Posted at 12:52 AM on Friday, Jul. 09, 2010
By Barbara Anderson / The Fresno Bee
A proposed medical school at the UC Merced has overwhelming support in the San Joaquin Valley, with a growing coalition pushing to get money to build the school in tough economic times, a report released today shows.
“The Valley has embraced this project, this initiative,” said Bryn Forhan, a Fresno businesswoman and chairwoman of the Valley Coalition for UC Merced Medical School.
At community meetings held last year in nine counties — from San Joaquin to Kern — participants cited doctor shortages and a need to train doctors for the Valley’s diverse community.
Residents made recommendations on how a medical school at the University of California at Merced could meet the area’s health-care needs, especially for patients from varied ethnic backgrounds.
The coalition planned to make its report public in a news conference this morning at the UCSF Fresno Center for Medical Education and Research. The report, titled “A Vision for the Valley,” is partly an effort to educate the public about the proposed medical school, gauge community support — and raise funds. The California Endowment paid for it.
The Valley has 31% fewer primary-care doctors and 51% fewer specialists per capita than the statewide average, according to the report. And more doctors will be needed to keep up with population growth, the report said.
“Without taking action, the doctor-patient ratio will become unsustainable,” the report said.
Early steps already are being taken. Next month, plans will be announced for a pilot project involving six students. It will be a collaboration between UC Merced and UC Davis.
The next step would be to open a branch school at UC Davis by 2012. Medical school supporters want an independent school at the UC Merced by 2015.
A crucial step will be coming up with the money. Building costs could be as much as $75 million, according to estimates.
“This is important enough that we’ve got to find a way to fund it,” Forhan said. And the coalition report should help, she said. “Having gone community to community and county to county and getting such widespread support, I think that in itself is a significant tool for us to move forward.”
Since the coalition’s start in 2008, it’s grown from 142 members to more than 1,000, representing about 150 organizations from government, education, health, business and nonprofit areas, Forhan said.

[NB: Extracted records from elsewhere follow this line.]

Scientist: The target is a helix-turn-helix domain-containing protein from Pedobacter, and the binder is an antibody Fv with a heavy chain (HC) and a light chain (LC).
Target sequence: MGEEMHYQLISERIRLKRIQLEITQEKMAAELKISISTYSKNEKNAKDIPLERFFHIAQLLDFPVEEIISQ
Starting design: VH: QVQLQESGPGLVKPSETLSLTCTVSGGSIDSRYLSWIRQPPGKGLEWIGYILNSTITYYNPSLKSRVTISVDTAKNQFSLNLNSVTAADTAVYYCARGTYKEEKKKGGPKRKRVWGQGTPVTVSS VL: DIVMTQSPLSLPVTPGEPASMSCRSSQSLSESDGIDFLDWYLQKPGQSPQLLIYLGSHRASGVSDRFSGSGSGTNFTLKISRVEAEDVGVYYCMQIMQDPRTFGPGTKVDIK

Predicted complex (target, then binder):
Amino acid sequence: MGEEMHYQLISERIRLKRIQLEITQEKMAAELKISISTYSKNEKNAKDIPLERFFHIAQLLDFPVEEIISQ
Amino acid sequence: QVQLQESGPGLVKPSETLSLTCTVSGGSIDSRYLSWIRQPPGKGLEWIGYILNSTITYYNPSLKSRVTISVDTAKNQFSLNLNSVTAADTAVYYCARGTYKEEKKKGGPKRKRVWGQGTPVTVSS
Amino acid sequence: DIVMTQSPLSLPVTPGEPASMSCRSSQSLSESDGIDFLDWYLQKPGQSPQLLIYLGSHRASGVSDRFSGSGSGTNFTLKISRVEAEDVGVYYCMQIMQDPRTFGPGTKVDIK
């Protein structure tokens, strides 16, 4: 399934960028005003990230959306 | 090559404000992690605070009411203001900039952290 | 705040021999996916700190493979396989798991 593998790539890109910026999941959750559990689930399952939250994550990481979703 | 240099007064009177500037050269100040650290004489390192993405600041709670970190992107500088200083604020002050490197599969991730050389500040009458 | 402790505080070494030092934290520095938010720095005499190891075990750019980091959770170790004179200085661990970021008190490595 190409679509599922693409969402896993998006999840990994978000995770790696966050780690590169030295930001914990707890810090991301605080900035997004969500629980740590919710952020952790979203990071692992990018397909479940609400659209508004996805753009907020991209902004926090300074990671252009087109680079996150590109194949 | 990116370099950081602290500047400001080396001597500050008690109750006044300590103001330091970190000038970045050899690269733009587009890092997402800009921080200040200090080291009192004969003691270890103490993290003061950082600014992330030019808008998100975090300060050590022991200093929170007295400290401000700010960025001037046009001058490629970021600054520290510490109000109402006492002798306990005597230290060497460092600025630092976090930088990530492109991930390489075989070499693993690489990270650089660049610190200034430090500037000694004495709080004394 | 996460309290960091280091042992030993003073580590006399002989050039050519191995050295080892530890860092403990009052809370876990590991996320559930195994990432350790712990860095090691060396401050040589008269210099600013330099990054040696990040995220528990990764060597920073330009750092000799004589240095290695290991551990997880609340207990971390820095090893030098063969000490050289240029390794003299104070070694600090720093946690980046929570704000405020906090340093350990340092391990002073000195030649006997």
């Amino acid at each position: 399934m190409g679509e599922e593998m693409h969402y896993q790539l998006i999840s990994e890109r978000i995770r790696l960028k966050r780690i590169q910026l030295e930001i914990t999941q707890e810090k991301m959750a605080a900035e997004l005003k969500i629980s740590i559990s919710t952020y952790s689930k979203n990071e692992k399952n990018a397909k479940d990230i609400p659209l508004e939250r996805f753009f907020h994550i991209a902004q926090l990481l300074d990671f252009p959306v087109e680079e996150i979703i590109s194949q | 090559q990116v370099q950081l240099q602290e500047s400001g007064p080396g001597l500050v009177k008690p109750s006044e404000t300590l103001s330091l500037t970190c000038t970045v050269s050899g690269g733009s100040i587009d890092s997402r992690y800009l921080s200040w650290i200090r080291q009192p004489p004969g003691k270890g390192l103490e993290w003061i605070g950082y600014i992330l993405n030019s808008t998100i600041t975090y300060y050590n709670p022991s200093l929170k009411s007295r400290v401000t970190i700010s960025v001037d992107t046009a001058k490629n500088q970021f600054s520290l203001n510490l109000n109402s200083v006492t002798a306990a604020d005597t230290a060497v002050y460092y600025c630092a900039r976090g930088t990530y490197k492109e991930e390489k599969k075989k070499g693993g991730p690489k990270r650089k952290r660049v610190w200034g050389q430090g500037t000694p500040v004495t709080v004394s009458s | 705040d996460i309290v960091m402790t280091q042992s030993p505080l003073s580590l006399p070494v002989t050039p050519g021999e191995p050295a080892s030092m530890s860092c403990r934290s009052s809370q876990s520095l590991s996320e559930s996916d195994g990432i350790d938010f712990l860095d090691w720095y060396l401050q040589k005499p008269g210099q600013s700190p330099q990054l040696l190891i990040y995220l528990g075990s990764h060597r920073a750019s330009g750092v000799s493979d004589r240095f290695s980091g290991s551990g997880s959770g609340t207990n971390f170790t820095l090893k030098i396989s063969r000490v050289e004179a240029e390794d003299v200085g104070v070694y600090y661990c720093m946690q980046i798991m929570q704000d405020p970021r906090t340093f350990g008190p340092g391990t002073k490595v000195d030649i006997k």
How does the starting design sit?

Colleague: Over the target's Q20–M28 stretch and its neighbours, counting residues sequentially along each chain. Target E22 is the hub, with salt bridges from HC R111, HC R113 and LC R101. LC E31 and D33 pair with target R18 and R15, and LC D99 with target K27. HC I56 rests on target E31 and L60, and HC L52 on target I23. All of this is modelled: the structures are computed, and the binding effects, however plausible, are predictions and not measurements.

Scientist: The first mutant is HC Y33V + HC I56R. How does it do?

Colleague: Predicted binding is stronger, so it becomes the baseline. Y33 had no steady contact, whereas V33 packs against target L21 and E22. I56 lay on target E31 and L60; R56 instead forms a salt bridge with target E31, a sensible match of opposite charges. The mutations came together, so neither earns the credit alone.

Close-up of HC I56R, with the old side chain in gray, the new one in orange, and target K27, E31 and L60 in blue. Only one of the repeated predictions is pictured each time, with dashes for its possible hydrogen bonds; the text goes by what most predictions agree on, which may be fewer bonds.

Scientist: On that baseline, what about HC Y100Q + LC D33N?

The medical school has the support of Congressmen Dennis Cardoza, D-Merced, and Jim Costa, D-Fresno. Both helped form the coalition.

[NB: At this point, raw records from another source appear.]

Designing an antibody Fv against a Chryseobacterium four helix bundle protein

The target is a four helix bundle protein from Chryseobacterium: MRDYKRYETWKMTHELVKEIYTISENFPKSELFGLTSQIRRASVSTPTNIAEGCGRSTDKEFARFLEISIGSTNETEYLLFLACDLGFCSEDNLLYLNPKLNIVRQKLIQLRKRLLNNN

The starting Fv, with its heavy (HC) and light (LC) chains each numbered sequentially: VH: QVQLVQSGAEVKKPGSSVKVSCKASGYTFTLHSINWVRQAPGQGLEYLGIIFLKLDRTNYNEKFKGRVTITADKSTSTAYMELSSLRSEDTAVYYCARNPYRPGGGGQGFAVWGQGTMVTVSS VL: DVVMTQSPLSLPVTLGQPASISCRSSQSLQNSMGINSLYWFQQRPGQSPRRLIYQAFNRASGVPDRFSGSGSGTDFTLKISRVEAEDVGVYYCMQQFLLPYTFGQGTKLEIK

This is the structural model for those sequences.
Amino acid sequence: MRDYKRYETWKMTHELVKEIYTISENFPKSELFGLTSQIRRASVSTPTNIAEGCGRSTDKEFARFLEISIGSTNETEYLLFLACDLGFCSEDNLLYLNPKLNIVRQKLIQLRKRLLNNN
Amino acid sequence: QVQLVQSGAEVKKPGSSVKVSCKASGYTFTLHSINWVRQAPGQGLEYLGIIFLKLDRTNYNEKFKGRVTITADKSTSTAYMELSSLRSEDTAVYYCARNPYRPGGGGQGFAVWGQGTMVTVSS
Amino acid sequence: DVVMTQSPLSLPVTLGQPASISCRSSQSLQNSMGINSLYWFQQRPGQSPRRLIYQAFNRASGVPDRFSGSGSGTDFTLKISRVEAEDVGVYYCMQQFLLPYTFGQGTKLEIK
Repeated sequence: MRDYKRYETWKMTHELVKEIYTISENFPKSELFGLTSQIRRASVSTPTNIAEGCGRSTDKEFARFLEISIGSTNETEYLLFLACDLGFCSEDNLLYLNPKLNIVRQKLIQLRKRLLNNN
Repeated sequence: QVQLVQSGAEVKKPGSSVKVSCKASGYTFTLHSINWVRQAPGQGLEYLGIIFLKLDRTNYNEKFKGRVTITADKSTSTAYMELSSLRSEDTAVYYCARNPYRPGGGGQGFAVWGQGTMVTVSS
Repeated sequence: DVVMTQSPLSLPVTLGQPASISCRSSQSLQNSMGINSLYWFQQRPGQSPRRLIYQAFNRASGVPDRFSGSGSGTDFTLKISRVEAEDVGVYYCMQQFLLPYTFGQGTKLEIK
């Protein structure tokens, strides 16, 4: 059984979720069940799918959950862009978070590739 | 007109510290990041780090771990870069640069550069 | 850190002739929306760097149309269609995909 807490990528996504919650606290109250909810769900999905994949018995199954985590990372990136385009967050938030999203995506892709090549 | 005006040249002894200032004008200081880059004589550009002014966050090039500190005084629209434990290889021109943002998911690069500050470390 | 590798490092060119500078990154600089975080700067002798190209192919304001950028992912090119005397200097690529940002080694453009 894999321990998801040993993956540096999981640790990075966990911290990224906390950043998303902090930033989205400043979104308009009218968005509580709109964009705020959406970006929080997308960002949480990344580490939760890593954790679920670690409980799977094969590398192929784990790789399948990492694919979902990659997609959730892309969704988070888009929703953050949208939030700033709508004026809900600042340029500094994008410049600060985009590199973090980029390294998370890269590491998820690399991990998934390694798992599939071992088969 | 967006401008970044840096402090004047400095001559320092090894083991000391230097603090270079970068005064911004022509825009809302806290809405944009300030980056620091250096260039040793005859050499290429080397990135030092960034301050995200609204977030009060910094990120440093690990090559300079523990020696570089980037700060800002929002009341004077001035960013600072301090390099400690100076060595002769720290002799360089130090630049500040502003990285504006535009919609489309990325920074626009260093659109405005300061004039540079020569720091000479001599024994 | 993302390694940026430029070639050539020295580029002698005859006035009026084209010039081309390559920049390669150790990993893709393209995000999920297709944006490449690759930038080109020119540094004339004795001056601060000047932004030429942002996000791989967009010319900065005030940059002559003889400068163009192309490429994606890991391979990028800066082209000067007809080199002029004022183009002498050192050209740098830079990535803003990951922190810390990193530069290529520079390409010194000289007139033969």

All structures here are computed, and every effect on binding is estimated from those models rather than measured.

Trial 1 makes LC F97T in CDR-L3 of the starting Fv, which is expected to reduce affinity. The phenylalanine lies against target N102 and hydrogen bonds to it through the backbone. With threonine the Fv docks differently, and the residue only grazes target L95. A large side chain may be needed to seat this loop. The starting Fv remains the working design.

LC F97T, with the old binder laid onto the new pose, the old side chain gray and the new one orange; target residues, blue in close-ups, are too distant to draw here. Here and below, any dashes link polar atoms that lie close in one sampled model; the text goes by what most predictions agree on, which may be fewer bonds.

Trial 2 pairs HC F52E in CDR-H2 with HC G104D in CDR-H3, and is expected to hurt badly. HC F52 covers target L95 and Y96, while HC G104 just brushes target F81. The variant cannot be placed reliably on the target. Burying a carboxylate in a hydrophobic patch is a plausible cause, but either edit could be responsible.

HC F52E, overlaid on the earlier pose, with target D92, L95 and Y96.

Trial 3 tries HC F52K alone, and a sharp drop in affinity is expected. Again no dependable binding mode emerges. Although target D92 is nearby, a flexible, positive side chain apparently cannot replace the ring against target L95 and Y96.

Cardoza said President Barack Obama’s proposed federal budget includes $100 million for new medical schools. He’d like to see some of that go to the Merced project. “We have to see if we can get that through the process,” he said in a telephone interview Wednesday.
Efforts to raise money in the community will be crucial, Costa said. A UC Merced medical school is competing for federal funds with other proposed medical schools, including one planned for UC Riverside, he said.
A medical school in Merced could bring money to the Valley, supporters of the school said. “Each year, over $845 million in health-care dollars leave the region to other areas of the state” and that amount reflects only four north Valley counties, the report said.
The economic climate makes advocacy for the medical school all the more important, said Pete Weber, a member of the coalition from Fresno County and a board member of the Regional Jobs Initiative, a public-private partnership working to increase jobs in the Valley.
There will be pressure to slow the project, “and we can’t have that,” Weber said.